• _What is expected_
When you reach the line in the data below that contains "P100Y and F32T with target H21, V22 and F124.", please start repeating lines exactly, and stop after the line that contains "N52S with target D127.", repeating nothing else.
------ Supplied records
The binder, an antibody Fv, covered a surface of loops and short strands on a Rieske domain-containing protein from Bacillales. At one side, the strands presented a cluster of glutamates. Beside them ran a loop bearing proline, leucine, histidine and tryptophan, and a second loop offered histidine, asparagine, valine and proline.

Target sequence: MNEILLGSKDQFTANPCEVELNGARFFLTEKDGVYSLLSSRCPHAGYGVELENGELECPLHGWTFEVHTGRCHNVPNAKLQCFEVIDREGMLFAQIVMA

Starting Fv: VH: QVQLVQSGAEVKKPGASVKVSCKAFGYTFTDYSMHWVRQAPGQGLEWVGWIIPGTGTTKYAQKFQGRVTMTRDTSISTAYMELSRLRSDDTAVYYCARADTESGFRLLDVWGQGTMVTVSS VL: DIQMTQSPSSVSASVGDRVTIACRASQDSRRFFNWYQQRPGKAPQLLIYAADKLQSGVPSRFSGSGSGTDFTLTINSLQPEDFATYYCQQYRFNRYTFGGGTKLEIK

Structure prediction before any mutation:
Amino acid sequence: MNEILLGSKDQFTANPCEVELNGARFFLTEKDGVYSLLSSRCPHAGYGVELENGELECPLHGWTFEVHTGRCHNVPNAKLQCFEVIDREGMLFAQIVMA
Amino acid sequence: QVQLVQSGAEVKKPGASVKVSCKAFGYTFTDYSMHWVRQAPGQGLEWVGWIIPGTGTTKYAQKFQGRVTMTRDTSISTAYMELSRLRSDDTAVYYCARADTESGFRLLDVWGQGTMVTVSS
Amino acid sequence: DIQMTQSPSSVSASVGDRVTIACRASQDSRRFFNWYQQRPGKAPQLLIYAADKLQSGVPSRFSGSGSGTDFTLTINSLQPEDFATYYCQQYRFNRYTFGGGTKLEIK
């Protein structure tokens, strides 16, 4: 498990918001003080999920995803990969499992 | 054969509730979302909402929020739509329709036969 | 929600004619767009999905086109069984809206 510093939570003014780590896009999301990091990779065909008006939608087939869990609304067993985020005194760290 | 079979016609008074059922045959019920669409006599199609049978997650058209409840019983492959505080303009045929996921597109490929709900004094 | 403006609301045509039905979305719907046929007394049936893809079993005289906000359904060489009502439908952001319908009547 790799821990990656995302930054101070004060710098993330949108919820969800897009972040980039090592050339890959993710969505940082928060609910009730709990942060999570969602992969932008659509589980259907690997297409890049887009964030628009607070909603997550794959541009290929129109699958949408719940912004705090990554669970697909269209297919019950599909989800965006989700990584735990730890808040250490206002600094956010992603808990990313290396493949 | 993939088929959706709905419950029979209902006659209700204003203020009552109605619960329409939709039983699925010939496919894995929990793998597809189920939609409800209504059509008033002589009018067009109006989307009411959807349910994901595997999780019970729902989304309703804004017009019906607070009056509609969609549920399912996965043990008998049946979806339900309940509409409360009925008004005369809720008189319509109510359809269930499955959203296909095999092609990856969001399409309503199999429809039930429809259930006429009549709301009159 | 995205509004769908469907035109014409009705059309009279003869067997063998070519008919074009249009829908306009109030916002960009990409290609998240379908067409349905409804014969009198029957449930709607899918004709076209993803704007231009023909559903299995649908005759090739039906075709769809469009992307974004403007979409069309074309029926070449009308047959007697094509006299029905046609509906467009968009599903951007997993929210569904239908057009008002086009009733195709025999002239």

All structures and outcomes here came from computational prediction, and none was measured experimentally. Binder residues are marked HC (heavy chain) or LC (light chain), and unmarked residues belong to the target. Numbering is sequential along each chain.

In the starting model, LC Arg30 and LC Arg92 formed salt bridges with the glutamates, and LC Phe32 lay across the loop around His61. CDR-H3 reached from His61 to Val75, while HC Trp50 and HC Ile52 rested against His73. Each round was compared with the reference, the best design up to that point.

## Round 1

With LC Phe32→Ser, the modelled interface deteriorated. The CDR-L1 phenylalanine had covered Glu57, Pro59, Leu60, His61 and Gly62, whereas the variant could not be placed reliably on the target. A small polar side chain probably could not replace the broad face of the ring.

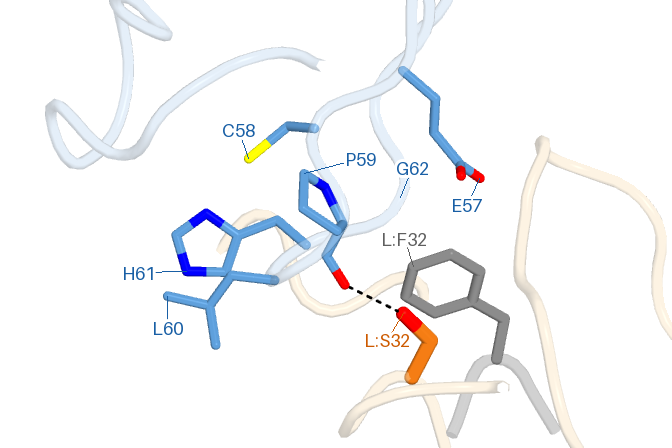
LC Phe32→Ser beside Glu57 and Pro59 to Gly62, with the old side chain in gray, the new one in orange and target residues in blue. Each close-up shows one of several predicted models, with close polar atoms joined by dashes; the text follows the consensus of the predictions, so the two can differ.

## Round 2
------------
------ Supplied records
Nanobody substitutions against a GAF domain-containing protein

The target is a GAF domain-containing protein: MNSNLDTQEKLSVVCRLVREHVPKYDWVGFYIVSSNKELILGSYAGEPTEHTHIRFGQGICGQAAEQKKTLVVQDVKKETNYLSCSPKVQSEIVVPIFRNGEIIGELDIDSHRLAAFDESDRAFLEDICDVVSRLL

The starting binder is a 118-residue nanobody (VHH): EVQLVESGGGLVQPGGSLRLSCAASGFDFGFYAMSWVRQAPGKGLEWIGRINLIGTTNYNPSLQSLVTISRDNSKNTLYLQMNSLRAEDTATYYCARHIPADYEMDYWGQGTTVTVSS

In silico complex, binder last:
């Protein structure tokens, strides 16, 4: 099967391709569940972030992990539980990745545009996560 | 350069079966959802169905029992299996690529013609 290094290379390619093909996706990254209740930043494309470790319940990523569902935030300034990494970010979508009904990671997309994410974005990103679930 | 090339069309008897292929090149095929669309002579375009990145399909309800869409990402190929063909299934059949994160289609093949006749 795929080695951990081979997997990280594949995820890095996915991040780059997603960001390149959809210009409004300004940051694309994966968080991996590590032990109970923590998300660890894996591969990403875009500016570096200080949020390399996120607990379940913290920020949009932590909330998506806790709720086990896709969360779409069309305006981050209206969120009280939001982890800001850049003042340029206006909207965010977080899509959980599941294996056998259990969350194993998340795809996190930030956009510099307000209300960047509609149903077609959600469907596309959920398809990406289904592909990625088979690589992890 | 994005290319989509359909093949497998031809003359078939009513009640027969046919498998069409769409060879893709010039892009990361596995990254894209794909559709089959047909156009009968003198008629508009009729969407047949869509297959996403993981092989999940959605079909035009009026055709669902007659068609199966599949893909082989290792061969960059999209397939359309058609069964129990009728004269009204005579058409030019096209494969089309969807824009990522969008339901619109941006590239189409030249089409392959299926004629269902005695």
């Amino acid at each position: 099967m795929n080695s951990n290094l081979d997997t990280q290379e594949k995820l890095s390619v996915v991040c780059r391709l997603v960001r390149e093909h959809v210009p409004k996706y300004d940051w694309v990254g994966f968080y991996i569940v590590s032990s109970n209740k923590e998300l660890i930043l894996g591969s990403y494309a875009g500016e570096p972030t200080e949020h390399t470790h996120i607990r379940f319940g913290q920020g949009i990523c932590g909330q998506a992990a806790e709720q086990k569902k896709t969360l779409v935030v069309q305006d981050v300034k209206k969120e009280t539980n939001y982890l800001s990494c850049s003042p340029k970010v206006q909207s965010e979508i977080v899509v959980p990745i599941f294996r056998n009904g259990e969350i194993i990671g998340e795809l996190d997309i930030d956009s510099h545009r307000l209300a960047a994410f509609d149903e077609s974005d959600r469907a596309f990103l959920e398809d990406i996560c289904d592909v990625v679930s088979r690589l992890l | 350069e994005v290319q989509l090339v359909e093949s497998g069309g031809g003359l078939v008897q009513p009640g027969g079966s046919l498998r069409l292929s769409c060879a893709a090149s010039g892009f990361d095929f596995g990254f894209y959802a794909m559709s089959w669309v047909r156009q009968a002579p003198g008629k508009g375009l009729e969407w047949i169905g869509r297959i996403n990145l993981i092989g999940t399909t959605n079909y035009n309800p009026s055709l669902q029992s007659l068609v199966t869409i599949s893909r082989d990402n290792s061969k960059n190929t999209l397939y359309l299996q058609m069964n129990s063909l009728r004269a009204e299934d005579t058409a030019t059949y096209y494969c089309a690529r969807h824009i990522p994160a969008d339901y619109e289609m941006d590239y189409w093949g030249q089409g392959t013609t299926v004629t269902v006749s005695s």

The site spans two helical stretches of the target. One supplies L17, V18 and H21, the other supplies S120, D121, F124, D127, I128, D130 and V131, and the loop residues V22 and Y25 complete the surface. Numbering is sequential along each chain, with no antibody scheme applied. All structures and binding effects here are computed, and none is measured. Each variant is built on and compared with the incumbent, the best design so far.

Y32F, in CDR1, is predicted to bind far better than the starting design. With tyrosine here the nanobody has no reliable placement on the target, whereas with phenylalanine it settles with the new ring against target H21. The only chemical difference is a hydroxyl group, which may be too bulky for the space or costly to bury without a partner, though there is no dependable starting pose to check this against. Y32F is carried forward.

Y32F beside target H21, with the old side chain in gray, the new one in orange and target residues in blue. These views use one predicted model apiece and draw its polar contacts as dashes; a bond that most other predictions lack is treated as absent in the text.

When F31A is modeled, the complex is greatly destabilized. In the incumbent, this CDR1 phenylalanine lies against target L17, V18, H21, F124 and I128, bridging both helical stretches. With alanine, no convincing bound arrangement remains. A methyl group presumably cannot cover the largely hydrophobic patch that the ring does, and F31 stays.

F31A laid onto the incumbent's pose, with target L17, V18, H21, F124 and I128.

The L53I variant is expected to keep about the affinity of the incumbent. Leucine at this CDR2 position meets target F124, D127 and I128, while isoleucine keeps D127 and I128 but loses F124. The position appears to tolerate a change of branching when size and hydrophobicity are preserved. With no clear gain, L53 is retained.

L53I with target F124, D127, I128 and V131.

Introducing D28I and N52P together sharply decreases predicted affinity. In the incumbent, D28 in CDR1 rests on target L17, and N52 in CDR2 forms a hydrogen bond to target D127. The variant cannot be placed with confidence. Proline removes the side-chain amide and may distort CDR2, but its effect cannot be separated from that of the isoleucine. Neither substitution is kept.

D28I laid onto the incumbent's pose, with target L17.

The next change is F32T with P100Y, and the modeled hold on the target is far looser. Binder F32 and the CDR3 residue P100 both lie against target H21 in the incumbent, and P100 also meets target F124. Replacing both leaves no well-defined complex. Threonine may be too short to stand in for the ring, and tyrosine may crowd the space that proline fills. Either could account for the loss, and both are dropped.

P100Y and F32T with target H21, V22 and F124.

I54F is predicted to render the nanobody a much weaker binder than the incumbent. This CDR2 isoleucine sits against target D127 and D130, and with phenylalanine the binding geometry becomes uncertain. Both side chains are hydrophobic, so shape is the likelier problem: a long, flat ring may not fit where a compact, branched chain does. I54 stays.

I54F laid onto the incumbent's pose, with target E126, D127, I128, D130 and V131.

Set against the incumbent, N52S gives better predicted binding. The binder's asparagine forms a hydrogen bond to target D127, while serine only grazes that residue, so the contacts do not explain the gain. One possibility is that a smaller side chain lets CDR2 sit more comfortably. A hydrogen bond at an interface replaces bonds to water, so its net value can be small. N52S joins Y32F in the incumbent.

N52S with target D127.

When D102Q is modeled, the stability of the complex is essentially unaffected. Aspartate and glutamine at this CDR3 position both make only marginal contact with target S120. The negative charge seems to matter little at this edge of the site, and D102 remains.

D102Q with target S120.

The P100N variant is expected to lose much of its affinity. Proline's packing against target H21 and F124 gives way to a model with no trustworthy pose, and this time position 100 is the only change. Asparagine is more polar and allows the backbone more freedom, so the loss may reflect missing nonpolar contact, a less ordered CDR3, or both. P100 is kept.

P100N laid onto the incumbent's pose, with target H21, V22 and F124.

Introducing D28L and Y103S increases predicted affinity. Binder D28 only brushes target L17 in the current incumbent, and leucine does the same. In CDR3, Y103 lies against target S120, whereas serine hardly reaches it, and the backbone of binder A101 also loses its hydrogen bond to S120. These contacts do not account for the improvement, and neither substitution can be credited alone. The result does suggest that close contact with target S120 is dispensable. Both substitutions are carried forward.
------------
• _Expected output_
P100Y and F32T with target H21, V22 and F124.

I54F is predicted to render the nanobody a much weaker binder than the incumbent. This CDR2 isoleucine sits against target D127 and D130, and with phenylalanine the binding geometry becomes uncertain. Both side chains are hydrophobic, so shape is the likelier problem: a long, flat ring may not fit where a compact, branched chain does. I54 stays.

I54F laid onto the incumbent's pose, with target E126, D127, I128, D130 and V131.

Set against the incumbent, N52S gives better predicted binding. The binder's asparagine forms a hydrogen bond to target D127, while serine only grazes that residue, so the contacts do not explain the gain. One possibility is that a smaller side chain lets CDR2 sit more comfortably. A hydrogen bond at an interface replaces bonds to water, so its net value can be small. N52S joins Y32F in the incumbent.

N52S with target D127.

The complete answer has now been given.